_About this exercise_
Retype, exactly as they appear below, the lines between the line holding "Q: The target" and the line holding "Co-folded model of", both ends included.

═══ Input records ═══

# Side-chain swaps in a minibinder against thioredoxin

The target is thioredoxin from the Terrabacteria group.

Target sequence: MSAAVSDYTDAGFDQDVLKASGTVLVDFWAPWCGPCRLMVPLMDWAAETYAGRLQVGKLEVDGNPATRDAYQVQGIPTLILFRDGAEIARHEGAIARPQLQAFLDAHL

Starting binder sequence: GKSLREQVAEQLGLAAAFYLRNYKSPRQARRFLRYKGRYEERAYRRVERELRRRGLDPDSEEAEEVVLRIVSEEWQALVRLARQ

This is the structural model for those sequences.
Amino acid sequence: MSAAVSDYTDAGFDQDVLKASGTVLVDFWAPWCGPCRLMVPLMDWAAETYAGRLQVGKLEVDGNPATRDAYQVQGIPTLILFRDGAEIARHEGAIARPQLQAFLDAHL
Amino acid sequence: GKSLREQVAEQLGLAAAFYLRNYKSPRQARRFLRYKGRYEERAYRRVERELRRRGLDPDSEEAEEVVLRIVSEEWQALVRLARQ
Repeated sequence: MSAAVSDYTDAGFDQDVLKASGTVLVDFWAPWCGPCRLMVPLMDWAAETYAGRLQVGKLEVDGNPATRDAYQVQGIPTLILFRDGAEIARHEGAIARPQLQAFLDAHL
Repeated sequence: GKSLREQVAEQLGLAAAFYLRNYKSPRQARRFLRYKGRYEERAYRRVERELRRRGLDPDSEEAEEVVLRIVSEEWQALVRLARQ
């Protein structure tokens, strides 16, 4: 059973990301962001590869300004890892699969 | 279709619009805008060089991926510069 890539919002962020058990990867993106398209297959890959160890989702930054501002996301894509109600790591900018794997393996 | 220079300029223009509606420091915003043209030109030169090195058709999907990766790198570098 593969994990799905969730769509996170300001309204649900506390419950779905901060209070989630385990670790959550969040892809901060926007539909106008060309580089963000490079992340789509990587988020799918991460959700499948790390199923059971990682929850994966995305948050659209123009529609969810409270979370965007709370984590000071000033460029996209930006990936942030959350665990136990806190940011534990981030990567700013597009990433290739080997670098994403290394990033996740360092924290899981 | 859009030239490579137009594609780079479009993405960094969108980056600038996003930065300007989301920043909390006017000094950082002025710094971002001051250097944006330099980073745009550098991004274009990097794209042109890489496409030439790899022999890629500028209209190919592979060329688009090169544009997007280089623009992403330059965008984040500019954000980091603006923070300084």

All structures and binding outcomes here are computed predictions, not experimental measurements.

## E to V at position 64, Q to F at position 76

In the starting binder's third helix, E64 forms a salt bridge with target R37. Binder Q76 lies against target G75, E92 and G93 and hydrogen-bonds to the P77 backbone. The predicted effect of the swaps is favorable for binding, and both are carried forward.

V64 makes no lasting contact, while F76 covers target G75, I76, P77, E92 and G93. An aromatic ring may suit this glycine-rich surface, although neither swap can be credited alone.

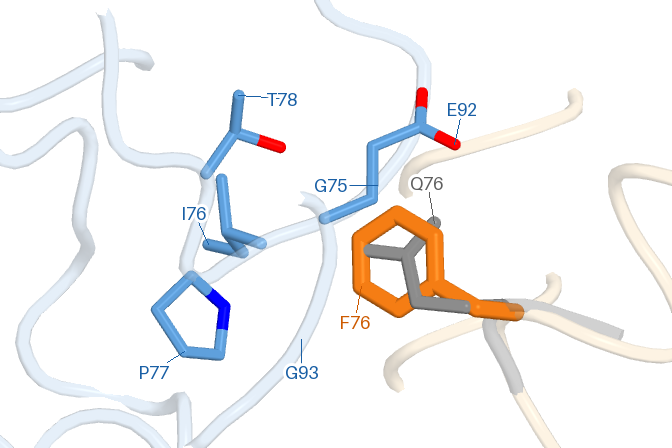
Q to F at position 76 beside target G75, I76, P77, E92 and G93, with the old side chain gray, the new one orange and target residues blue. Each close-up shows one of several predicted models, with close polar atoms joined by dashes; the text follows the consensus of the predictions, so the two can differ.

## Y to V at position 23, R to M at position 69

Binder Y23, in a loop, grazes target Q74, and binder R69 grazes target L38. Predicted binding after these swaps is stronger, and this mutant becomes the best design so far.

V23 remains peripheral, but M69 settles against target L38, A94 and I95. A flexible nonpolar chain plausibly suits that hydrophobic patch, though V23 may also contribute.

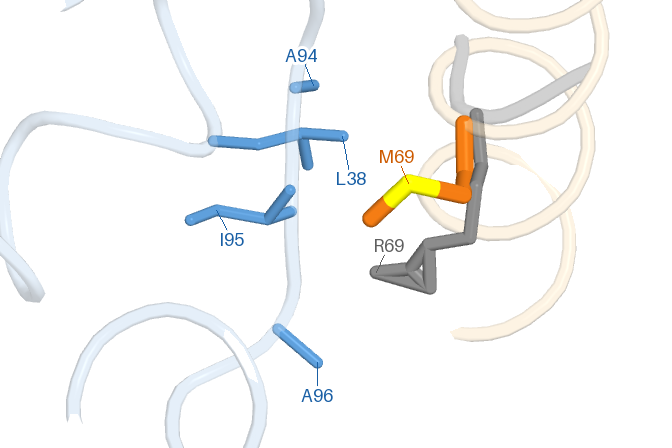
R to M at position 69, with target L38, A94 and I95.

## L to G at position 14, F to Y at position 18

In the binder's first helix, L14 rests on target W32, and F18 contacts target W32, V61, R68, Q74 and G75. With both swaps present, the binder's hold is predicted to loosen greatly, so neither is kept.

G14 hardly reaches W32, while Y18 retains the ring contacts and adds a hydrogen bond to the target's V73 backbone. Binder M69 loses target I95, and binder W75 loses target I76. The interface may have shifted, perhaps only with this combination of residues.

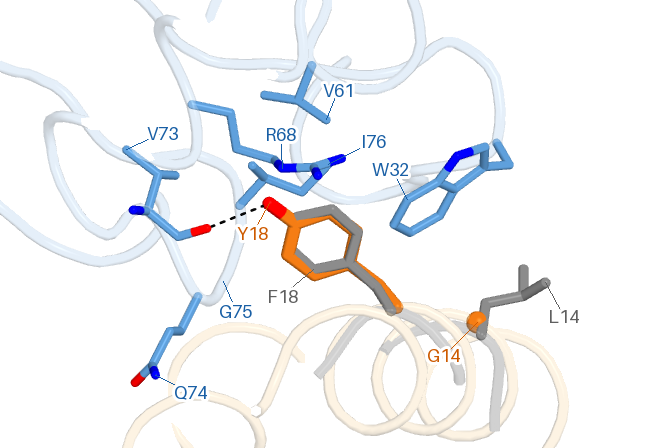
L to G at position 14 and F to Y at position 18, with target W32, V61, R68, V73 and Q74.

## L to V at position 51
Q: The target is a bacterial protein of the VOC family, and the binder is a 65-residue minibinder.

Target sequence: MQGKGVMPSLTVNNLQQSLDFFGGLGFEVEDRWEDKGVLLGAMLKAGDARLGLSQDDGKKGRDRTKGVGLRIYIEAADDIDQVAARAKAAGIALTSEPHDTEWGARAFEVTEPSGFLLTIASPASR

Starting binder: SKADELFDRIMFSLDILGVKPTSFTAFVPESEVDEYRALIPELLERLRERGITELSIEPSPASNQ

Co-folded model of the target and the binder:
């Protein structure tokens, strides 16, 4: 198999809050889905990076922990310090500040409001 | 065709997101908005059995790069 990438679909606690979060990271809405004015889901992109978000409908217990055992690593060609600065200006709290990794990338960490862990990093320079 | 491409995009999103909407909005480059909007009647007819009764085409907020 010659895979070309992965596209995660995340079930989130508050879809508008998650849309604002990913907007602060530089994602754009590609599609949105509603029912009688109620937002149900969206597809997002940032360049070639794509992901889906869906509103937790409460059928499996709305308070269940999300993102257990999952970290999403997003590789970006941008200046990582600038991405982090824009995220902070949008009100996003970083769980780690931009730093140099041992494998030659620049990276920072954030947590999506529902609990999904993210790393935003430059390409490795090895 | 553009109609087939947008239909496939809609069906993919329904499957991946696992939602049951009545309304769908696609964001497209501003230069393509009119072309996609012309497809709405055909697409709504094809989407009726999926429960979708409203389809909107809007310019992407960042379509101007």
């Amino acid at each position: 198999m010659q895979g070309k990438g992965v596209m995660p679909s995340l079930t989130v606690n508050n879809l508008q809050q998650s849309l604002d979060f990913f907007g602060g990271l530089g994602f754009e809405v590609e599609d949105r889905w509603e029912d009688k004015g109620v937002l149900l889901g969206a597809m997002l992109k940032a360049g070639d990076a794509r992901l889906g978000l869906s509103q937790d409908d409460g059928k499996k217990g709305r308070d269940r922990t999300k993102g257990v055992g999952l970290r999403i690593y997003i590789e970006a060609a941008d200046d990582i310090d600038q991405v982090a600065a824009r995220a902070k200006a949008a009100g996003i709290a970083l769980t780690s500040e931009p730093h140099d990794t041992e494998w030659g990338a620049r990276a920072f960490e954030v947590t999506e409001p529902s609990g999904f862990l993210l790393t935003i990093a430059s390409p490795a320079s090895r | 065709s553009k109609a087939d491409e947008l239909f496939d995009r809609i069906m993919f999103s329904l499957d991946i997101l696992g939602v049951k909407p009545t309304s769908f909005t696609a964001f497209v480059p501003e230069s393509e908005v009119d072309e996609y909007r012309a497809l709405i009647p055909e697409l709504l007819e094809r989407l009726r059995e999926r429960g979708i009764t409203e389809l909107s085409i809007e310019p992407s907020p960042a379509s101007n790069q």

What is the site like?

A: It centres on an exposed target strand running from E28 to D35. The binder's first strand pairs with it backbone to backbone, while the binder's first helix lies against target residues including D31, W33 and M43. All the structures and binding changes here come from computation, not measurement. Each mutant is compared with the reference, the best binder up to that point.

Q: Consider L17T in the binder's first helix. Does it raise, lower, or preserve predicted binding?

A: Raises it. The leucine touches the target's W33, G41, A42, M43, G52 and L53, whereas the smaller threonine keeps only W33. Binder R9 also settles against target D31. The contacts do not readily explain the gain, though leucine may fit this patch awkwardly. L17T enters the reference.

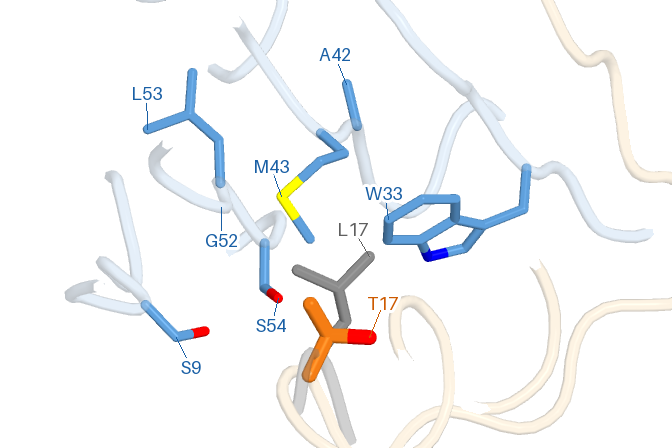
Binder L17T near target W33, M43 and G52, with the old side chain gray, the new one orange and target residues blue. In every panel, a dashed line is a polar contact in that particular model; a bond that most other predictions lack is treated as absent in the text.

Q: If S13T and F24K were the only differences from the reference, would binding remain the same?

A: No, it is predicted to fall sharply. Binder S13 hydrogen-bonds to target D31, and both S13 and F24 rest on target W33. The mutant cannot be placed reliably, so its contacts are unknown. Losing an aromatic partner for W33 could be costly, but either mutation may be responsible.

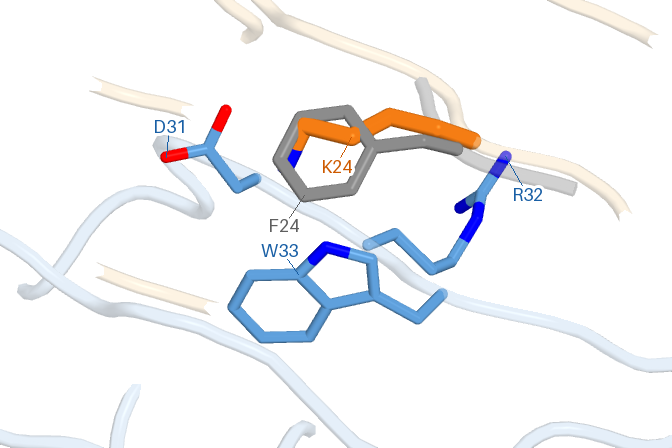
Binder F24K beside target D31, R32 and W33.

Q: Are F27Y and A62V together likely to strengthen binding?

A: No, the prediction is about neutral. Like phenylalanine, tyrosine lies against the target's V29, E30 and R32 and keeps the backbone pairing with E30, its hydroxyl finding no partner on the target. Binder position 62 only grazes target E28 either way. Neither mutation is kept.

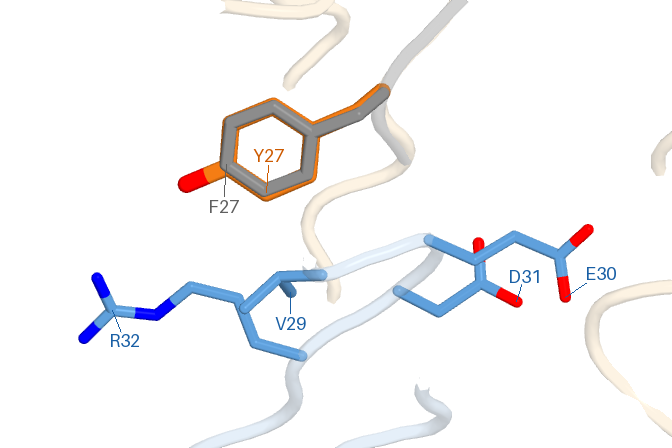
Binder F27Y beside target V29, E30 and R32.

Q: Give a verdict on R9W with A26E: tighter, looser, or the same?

═══

_Result for this task_
Q: The target is a bacterial protein of the VOC family, and the binder is a 65-residue minibinder.

Target sequence: MQGKGVMPSLTVNNLQQSLDFFGGLGFEVEDRWEDKGVLLGAMLKAGDARLGLSQDDGKKGRDRTKGVGLRIYIEAADDIDQVAARAKAAGIALTSEPHDTEWGARAFEVTEPSGFLLTIASPASR

Starting binder: SKADELFDRIMFSLDILGVKPTSFTAFVPESEVDEYRALIPELLERLRERGITELSIEPSPASNQ

Co-folded model of the target and the binder:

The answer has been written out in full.